Les chiropracteurs et ostéopathes peuvent à compter du 1er octobre 2019 déjà exempter leurs prestations de services, « à condition qu'ils puissent démontrer qu'ils possèdent les qualifications nécessaires pour fournir des prestations de soins médicaux dont le niveau de qualité est suffisamment élevé pour être semblables à celles qui sont proposées par les membres d'une profession médicale ou paramédicale réglementée. »
Ils peuvent également choisir de ne pas exempter leurs prestations durant cette période transitoire.
Les chiropracteurs et ostéopathes qui sont actuellement identifiés comme assujettis à la TVA et qui souhaitent invoquer l'exemption sur cette base doivent contacter le service de l'Administration générale de la Fiscalité responsable de leur dossier et procéder aux régularisations nécessaires.
Le SPF a également prévu une mesure transitoire pour les traitements à vocation esthétique : les traitements suivants peuvent eux aussi sans obligation être soumis à la TVA depuis le
1er octobre 2019 :
- Les prestations à vocation esthétique effectuées par les dentistes, les sages-femmes, les infirmiers, les professionnels de la santé et les organisations regroupant ces professionnels.

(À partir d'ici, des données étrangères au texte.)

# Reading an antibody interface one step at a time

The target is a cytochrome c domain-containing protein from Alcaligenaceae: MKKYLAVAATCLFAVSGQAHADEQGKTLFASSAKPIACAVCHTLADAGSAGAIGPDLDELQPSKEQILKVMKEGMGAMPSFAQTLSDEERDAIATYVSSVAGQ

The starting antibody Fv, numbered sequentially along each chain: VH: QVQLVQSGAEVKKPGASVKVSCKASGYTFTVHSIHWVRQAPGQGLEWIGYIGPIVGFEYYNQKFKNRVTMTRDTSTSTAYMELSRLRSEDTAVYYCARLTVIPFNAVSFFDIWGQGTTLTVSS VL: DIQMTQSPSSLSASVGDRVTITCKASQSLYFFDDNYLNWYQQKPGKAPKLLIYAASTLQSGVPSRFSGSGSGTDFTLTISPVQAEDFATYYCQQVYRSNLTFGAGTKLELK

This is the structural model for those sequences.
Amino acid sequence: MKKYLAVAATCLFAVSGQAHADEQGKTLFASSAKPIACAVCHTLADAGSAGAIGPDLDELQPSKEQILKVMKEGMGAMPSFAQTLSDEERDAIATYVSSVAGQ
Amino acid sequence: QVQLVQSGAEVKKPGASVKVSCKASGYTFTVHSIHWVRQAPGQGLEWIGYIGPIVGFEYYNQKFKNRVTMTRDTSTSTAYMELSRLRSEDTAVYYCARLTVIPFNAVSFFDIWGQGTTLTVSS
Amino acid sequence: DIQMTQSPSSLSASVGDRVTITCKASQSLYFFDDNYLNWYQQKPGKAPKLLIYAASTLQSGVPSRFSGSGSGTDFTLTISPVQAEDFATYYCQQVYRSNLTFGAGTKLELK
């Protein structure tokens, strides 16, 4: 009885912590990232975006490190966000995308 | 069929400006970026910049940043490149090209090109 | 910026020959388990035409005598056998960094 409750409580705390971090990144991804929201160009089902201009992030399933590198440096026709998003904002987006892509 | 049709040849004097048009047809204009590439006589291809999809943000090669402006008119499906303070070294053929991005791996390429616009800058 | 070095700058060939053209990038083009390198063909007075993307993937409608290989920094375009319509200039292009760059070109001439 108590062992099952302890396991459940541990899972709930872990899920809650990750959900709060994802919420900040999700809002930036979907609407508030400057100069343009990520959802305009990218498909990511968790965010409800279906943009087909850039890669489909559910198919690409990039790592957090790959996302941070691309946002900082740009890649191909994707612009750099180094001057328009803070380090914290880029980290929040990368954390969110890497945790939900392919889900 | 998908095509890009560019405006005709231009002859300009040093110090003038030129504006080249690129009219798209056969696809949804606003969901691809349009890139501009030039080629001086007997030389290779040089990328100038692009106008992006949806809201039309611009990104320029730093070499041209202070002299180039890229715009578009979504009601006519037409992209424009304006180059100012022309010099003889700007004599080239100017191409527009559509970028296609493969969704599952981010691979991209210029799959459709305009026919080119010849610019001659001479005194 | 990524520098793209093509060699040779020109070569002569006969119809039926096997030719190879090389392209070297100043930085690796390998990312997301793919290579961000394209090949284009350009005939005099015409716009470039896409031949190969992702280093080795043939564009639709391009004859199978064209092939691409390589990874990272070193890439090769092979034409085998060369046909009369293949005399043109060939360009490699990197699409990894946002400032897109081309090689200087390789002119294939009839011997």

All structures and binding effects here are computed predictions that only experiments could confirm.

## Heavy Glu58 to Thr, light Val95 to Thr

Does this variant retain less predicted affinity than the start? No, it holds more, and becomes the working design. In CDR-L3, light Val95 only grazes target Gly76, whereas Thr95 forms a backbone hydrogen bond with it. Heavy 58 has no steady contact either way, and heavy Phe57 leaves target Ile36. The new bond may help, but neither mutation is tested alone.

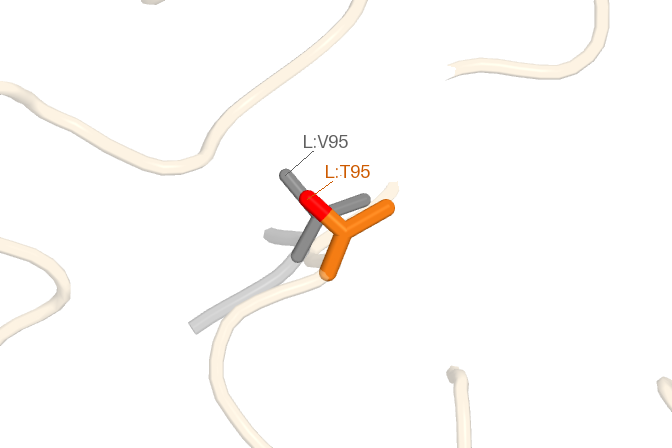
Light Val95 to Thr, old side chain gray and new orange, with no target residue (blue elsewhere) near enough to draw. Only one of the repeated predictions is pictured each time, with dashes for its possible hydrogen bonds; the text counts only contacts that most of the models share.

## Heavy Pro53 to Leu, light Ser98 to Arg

- Les prestations de soins médicaux, ainsi que les prestations de services et les livraisons de biens étroitement liées et qui sont accomplies en dehors des hôpitaux, des établissements psychiatriques, des cliniques et des pharmacies.
Clarté en vue
Il est plus qu’évident que l’arrêt de la Cour constitutionnelle et la période transitoire créent une situation ambigüe. Heureusement, le nouveau régime qui doit éclaircir cette situation pour tout un chacun est en vue. Il faut simplement attendre le texte définitif.